■ Description of the task ■
Write out exactly the lines from the first line of the records below through the line that contains "It is predicted", and stop there.

Stored items from a collection

*** Block opens ***

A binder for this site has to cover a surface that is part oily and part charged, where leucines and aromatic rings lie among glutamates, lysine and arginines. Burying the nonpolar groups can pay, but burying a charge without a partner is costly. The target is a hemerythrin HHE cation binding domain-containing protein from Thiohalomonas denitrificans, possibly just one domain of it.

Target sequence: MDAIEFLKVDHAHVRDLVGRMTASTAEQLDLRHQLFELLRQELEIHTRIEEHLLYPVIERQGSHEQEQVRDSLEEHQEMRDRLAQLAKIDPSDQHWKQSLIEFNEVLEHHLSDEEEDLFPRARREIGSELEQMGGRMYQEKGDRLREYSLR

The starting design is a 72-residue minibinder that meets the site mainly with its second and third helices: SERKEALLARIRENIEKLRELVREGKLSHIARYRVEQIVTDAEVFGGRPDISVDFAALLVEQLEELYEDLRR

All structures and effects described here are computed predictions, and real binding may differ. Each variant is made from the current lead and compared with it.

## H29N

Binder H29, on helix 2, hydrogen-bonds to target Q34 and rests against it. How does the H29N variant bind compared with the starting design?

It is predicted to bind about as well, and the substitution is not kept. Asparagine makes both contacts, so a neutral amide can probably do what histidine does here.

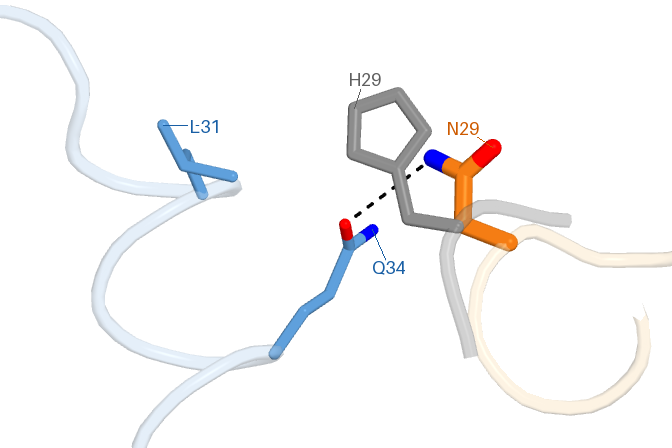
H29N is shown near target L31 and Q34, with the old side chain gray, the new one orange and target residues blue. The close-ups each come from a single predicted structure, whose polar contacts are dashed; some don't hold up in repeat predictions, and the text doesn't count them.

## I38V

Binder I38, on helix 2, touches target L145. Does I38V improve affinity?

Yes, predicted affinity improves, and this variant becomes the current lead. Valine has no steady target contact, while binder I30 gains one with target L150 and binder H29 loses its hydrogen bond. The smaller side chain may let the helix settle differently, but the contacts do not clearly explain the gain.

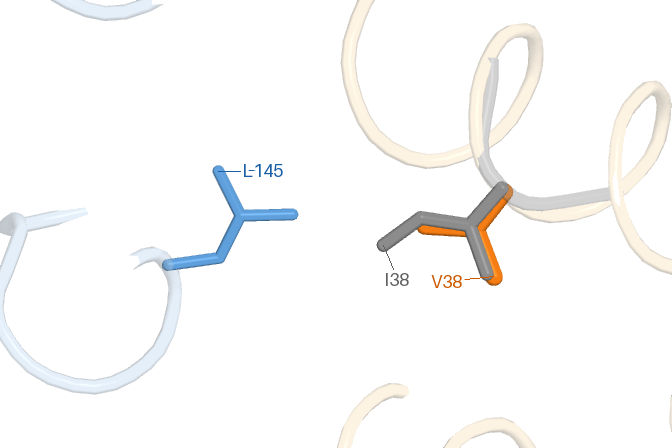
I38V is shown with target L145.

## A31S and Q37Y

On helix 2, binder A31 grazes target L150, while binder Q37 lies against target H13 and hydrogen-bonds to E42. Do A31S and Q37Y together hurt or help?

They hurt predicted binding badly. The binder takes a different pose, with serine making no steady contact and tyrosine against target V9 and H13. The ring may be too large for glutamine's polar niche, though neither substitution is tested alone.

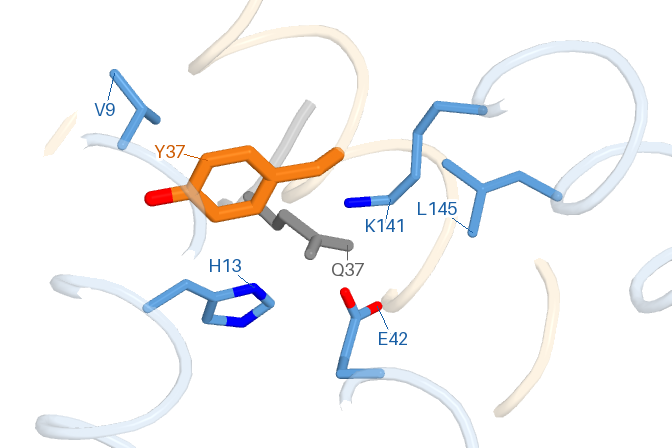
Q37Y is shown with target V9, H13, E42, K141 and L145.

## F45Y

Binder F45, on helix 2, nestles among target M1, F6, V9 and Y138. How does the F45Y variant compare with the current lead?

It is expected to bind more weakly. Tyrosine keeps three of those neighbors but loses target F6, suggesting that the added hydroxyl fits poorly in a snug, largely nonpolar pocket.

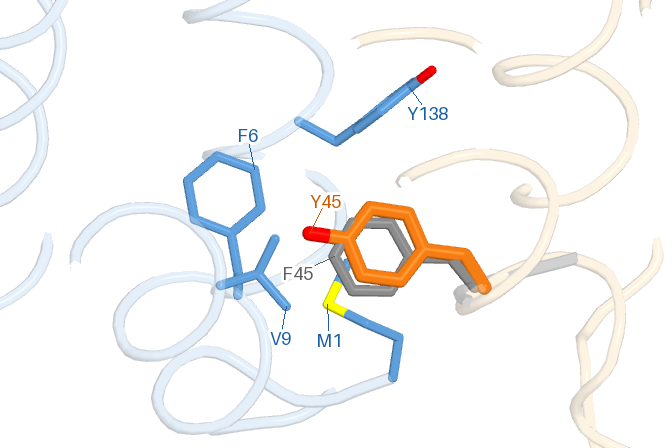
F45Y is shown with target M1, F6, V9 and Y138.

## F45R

*** Block closes ***

■ Answer to this task ■
A binder for this site has to cover a surface that is part oily and part charged, where leucines and aromatic rings lie among glutamates, lysine and arginines. Burying the nonpolar groups can pay, but burying a charge without a partner is costly. The target is a hemerythrin HHE cation binding domain-containing protein from Thiohalomonas denitrificans, possibly just one domain of it.

Target sequence: MDAIEFLKVDHAHVRDLVGRMTASTAEQLDLRHQLFELLRQELEIHTRIEEHLLYPVIERQGSHEQEQVRDSLEEHQEMRDRLAQLAKIDPSDQHWKQSLIEFNEVLEHHLSDEEEDLFPRARREIGSELEQMGGRMYQEKGDRLREYSLR

The starting design is a 72-residue minibinder that meets the site mainly with its second and third helices: SERKEALLARIRENIEKLRELVREGKLSHIARYRVEQIVTDAEVFGGRPDISVDFAALLVEQLEELYEDLRR

All structures and effects described here are computed predictions, and real binding may differ. Each variant is made from the current lead and compared with it.

## H29N

Binder H29, on helix 2, hydrogen-bonds to target Q34 and rests against it. How does the H29N variant bind compared with the starting design?

It is predicted to bind about as well, and the substitution is not kept. Asparagine makes both contacts, so a neutral amide can probably do what histidine does here.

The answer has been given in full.